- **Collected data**
= = = = = = =
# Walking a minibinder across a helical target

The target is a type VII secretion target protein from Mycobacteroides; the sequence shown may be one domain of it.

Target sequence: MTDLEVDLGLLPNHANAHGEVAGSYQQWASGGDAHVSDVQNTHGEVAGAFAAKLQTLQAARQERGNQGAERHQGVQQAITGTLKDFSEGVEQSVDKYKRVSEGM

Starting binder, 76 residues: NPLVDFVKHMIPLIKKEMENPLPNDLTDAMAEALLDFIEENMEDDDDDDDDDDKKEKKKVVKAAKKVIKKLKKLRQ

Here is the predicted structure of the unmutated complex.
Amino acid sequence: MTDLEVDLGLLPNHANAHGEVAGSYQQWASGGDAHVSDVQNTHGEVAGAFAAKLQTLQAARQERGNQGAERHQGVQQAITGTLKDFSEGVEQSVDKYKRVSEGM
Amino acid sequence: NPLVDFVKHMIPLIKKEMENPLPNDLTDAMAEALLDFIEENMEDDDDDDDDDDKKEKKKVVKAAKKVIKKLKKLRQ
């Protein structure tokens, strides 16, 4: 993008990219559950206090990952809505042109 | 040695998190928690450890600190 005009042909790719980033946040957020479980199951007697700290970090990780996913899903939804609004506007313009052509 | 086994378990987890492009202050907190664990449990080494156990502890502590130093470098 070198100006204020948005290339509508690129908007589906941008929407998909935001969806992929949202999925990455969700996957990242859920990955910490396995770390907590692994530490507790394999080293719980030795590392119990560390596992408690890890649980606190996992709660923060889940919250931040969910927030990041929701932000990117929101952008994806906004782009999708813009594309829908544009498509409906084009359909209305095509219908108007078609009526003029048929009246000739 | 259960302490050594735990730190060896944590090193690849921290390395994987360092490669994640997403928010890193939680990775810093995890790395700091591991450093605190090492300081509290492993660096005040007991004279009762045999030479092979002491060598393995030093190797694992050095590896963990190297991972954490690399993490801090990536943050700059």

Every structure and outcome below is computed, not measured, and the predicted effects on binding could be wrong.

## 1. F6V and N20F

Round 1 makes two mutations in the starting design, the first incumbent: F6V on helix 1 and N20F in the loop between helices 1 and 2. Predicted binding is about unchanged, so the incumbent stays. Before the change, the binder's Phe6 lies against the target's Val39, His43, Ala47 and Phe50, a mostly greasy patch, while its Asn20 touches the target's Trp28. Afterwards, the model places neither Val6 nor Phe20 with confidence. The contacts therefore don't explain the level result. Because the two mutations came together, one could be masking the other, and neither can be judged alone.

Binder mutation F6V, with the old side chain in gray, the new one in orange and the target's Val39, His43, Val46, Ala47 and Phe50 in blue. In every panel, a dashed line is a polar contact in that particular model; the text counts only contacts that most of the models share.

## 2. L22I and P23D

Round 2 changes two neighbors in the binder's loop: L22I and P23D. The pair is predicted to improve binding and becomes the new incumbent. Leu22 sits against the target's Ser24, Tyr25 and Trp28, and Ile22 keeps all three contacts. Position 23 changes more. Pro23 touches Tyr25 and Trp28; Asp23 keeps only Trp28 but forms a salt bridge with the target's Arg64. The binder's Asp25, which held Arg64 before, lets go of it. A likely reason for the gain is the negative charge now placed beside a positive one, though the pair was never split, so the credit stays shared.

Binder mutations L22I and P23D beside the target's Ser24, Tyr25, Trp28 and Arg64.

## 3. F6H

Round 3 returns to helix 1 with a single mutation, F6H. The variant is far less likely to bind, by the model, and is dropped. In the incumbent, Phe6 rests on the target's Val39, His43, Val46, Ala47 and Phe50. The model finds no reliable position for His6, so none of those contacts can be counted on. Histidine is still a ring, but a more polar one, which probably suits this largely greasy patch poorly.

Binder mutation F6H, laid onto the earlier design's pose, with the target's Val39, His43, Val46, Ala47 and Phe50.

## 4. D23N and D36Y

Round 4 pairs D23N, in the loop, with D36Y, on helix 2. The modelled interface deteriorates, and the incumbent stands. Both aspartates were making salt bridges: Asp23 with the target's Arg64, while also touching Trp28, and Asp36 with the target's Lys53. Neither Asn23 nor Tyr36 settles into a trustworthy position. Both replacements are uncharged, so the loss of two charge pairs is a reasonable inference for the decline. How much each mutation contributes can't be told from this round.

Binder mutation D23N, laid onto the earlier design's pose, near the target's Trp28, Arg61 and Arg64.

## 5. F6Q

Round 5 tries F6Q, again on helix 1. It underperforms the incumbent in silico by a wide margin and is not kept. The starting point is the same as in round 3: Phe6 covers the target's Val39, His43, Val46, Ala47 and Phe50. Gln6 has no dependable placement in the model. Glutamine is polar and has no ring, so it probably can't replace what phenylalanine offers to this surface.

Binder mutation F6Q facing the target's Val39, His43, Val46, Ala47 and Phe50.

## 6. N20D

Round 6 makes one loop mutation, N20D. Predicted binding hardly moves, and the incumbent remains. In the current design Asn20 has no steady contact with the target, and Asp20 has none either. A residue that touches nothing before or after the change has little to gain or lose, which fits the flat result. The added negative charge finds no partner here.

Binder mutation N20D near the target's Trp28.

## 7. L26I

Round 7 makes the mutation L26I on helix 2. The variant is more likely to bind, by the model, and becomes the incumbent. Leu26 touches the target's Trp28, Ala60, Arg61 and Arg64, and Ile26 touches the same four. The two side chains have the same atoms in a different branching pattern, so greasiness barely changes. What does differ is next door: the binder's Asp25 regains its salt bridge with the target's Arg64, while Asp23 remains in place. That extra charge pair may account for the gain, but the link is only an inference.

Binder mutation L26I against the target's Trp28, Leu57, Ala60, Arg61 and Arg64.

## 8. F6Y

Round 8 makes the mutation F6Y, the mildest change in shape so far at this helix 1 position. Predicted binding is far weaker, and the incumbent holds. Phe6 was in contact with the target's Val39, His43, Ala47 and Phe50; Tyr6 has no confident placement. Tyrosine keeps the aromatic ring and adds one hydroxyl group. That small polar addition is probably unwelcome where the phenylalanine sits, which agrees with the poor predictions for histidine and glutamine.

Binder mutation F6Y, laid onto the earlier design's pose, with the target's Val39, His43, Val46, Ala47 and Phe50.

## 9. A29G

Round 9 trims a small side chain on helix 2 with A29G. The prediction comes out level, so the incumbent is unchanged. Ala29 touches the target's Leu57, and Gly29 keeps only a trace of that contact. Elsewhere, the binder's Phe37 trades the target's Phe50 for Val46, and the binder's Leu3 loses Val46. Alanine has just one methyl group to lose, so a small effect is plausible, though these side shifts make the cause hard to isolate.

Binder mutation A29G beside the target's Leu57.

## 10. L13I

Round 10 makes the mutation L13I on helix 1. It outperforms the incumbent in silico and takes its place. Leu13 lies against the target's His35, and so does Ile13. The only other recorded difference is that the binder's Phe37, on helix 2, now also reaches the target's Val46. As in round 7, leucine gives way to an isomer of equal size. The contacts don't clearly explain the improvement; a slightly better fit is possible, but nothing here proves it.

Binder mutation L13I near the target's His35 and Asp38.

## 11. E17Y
= = = = = = =
- **TASK DETAILS**
The entries above must be transcribed word for word.

- **COMPLETED TASK**
# Walking a minibinder across a helical target

The target is a type VII secretion target protein from Mycobacteroides; the sequence shown may be one domain of it.

Target sequence: MTDLEVDLGLLPNHANAHGEVAGSYQQWASGGDAHVSDVQNTHGEVAGAFAAKLQTLQAARQERGNQGAERHQGVQQAITGTLKDFSEGVEQSVDKYKRVSEGM

Starting binder, 76 residues: NPLVDFVKHMIPLIKKEMENPLPNDLTDAMAEALLDFIEENMEDDDDDDDDDDKKEKKKVVKAAKKVIKKLKKLRQ

Here is the predicted structure of the unmutated complex.
Amino acid sequence: MTDLEVDLGLLPNHANAHGEVAGSYQQWASGGDAHVSDVQNTHGEVAGAFAAKLQTLQAARQERGNQGAERHQGVQQAITGTLKDFSEGVEQSVDKYKRVSEGM
Amino acid sequence: NPLVDFVKHMIPLIKKEMENPLPNDLTDAMAEALLDFIEENMEDDDDDDDDDDKKEKKKVVKAAKKVIKKLKKLRQ
């Protein structure tokens, strides 16, 4: 993008990219559950206090990952809505042109 | 040695998190928690450890600190 005009042909790719980033946040957020479980199951007697700290970090990780996913899903939804609004506007313009052509 | 086994378990987890492009202050907190664990449990080494156990502890502590130093470098 070198100006204020948005290339509508690129908007589906941008929407998909935001969806992929949202999925990455969700996957990242859920990955910490396995770390907590692994530490507790394999080293719980030795590392119990560390596992408690890890649980606190996992709660923060889940919250931040969910927030990041929701932000990117929101952008994806906004782009999708813009594309829908544009498509409906084009359909209305095509219908108007078609009526003029048929009246000739 | 259960302490050594735990730190060896944590090193690849921290390395994987360092490669994640997403928010890193939680990775810093995890790395700091591991450093605190090492300081509290492993660096005040007991004279009762045999030479092979002491060598393995030093190797694992050095590896963990190297991972954490690399993490801090990536943050700059």

Every structure and outcome below is computed, not measured, and the predicted effects on binding could be wrong.

## 1. F6V and N20F

Round 1 makes two mutations in the starting design, the first incumbent: F6V on helix 1 and N20F in the loop between helices 1 and 2. Predicted binding is about unchanged, so the incumbent stays. Before the change, the binder's Phe6 lies against the target's Val39, His43, Ala47 and Phe50, a mostly greasy patch, while its Asn20 touches the target's Trp28. Afterwards, the model places neither Val6 nor Phe20 with confidence. The contacts therefore don't explain the level result. Because the two mutations came together, one could be masking the other, and neither can be judged alone.

Binder mutation F6V, with the old side chain in gray, the new one in orange and the target's Val39, His43, Val46, Ala47 and Phe50 in blue. In every panel, a dashed line is a polar contact in that particular model; the text counts only contacts that most of the models share.

## 2. L22I and P23D

Round 2 changes two neighbors in the binder's loop: L22I and P23D. The pair is predicted to improve binding and becomes the new incumbent. Leu22 sits against the target's Ser24, Tyr25 and Trp28, and Ile22 keeps all three contacts. Position 23 changes more. Pro23 touches Tyr25 and Trp28; Asp23 keeps only Trp28 but forms a salt bridge with the target's Arg64. The binder's Asp25, which held Arg64 before, lets go of it. A likely reason for the gain is the negative charge now placed beside a positive one, though the pair was never split, so the credit stays shared.

Binder mutations L22I and P23D beside the target's Ser24, Tyr25, Trp28 and Arg64.

## 3. F6H

Round 3 returns to helix 1 with a single mutation, F6H. The variant is far less likely to bind, by the model, and is dropped. In the incumbent, Phe6 rests on the target's Val39, His43, Val46, Ala47 and Phe50. The model finds no reliable position for His6, so none of those contacts can be counted on. Histidine is still a ring, but a more polar one, which probably suits this largely greasy patch poorly.

Binder mutation F6H, laid onto the earlier design's pose, with the target's Val39, His43, Val46, Ala47 and Phe50.

## 4. D23N and D36Y

Round 4 pairs D23N, in the loop, with D36Y, on helix 2. The modelled interface deteriorates, and the incumbent stands. Both aspartates were making salt bridges: Asp23 with the target's Arg64, while also touching Trp28, and Asp36 with the target's Lys53. Neither Asn23 nor Tyr36 settles into a trustworthy position. Both replacements are uncharged, so the loss of two charge pairs is a reasonable inference for the decline. How much each mutation contributes can't be told from this round.

Binder mutation D23N, laid onto the earlier design's pose, near the target's Trp28, Arg61 and Arg64.

## 5. F6Q

Round 5 tries F6Q, again on helix 1. It underperforms the incumbent in silico by a wide margin and is not kept. The starting point is the same as in round 3: Phe6 covers the target's Val39, His43, Val46, Ala47 and Phe50. Gln6 has no dependable placement in the model. Glutamine is polar and has no ring, so it probably can't replace what phenylalanine offers to this surface.

Binder mutation F6Q facing the target's Val39, His43, Val46, Ala47 and Phe50.

## 6. N20D

Round 6 makes one loop mutation, N20D. Predicted binding hardly moves, and the incumbent remains. In the current design Asn20 has no steady contact with the target, and Asp20 has none either. A residue that touches nothing before or after the change has little to gain or lose, which fits the flat result. The added negative charge finds no partner here.

Binder mutation N20D near the target's Trp28.

## 7. L26I

Round 7 makes the mutation L26I on helix 2. The variant is more likely to bind, by the model, and becomes the incumbent. Leu26 touches the target's Trp28, Ala60, Arg61 and Arg64, and Ile26 touches the same four. The two side chains have the same atoms in a different branching pattern, so greasiness barely changes. What does differ is next door: the binder's Asp25 regains its salt bridge with the target's Arg64, while Asp23 remains in place. That extra charge pair may account for the gain, but the link is only an inference.

Binder mutation L26I against the target's Trp28, Leu57, Ala60, Arg61 and Arg64.

## 8. F6Y

Round 8 makes the mutation F6Y, the mildest change in shape so far at this helix 1 position. Predicted binding is far weaker, and the incumbent holds. Phe6 was in contact with the target's Val39, His43, Ala47 and Phe50; Tyr6 has no confident placement. Tyrosine keeps the aromatic ring and adds one hydroxyl group. That small polar addition is probably unwelcome where the phenylalanine sits, which agrees with the poor predictions for histidine and glutamine.

Binder mutation F6Y, laid onto the earlier design's pose, with the target's Val39, His43, Val46, Ala47 and Phe50.

## 9. A29G

Round 9 trims a small side chain on helix 2 with A29G. The prediction comes out level, so the incumbent is unchanged. Ala29 touches the target's Leu57, and Gly29 keeps only a trace of that contact. Elsewhere, the binder's Phe37 trades the target's Phe50 for Val46, and the binder's Leu3 loses Val46. Alanine has just one methyl group to lose, so a small effect is plausible, though these side shifts make the cause hard to isolate.

Binder mutation A29G beside the target's Leu57.

## 10. L13I

Round 10 makes the mutation L13I on helix 1. It outperforms the incumbent in silico and takes its place. Leu13 lies against the target's His35, and so does Ile13. The only other recorded difference is that the binder's Phe37, on helix 2, now also reaches the target's Val46. As in round 7, leucine gives way to an isomer of equal size. The contacts don't clearly explain the improvement; a slightly better fit is possible, but nothing here proves it.

Binder mutation L13I near the target's His35 and Asp38.

## 11. E17Y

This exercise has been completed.